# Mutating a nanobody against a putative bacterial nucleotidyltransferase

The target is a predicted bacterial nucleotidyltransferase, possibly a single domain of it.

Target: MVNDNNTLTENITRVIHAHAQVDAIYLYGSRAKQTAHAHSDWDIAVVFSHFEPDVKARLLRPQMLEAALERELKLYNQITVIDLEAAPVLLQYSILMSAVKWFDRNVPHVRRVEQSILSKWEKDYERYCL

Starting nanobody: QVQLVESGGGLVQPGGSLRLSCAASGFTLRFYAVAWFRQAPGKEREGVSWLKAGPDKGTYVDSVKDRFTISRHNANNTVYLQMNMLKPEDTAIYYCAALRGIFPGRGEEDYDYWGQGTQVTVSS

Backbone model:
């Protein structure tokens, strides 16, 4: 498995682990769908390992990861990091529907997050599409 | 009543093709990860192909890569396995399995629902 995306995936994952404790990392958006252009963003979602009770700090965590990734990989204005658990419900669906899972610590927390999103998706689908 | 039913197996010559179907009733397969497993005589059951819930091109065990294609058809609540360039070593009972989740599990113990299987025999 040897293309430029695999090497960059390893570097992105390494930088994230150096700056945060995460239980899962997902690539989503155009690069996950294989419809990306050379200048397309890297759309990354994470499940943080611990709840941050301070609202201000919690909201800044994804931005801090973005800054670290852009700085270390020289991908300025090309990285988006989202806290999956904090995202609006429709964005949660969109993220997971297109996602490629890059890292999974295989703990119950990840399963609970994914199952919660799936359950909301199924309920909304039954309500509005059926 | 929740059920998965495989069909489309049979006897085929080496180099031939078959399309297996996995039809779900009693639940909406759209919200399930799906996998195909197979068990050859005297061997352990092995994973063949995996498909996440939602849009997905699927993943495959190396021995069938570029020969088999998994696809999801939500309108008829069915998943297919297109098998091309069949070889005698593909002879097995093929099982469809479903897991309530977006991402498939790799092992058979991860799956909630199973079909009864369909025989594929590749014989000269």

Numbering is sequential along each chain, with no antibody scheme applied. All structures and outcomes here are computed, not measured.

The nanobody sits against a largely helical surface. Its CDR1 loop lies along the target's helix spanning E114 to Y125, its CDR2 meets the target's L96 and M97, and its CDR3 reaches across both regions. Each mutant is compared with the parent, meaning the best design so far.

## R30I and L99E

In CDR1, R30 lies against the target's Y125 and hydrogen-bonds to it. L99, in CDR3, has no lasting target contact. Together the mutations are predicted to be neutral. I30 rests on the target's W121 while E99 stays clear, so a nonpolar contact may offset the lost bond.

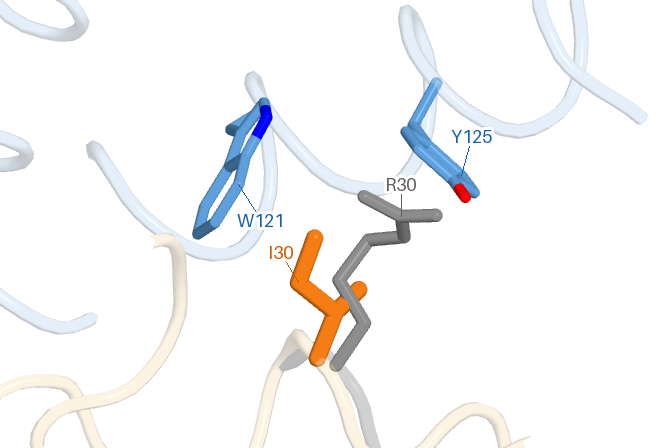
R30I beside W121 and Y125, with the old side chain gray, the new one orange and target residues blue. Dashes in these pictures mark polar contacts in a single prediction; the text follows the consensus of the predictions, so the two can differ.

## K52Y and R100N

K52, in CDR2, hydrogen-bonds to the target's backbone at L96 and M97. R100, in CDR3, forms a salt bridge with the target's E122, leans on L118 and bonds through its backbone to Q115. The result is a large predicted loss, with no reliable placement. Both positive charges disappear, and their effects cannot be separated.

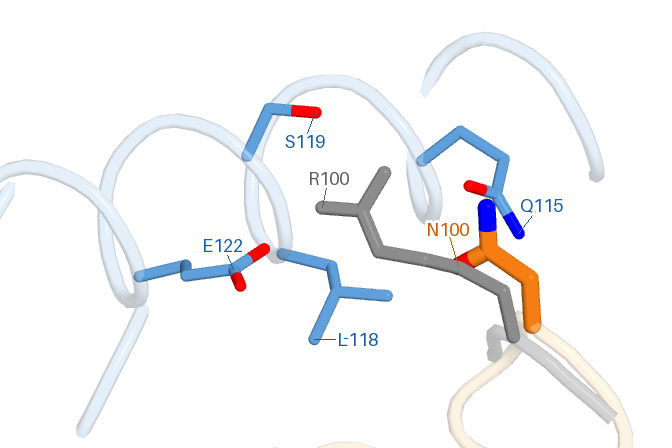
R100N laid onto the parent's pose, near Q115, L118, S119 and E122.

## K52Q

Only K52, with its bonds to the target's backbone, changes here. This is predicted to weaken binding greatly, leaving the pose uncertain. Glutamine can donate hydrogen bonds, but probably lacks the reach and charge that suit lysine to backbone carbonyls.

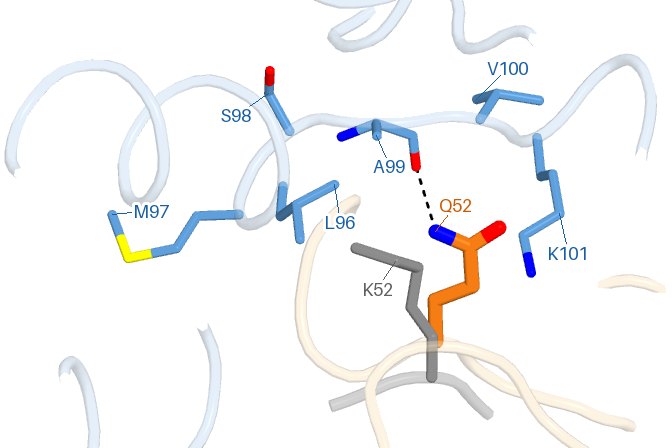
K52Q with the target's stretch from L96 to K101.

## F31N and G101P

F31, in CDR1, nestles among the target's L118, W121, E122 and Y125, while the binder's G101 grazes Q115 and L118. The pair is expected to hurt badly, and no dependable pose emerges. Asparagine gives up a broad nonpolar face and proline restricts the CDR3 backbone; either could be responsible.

=-=-=-=-=

**What is needed:**
Each line above from the one containing "Numbering is sequential" through the one containing "## K52Y and R100N" is to be returned verbatim. Nothing else, and no pictures.

**Result of the task:**
Numbering is sequential along each chain, with no antibody scheme applied. All structures and outcomes here are computed, not measured.

The nanobody sits against a largely helical surface. Its CDR1 loop lies along the target's helix spanning E114 to Y125, its CDR2 meets the target's L96 and M97, and its CDR3 reaches across both regions. Each mutant is compared with the parent, meaning the best design so far.

## R30I and L99E

In CDR1, R30 lies against the target's Y125 and hydrogen-bonds to it. L99, in CDR3, has no lasting target contact. Together the mutations are predicted to be neutral. I30 rests on the target's W121 while E99 stays clear, so a nonpolar contact may offset the lost bond.

R30I beside W121 and Y125, with the old side chain gray, the new one orange and target residues blue. Dashes in these pictures mark polar contacts in a single prediction; the text follows the consensus of the predictions, so the two can differ.

## K52Y and R100N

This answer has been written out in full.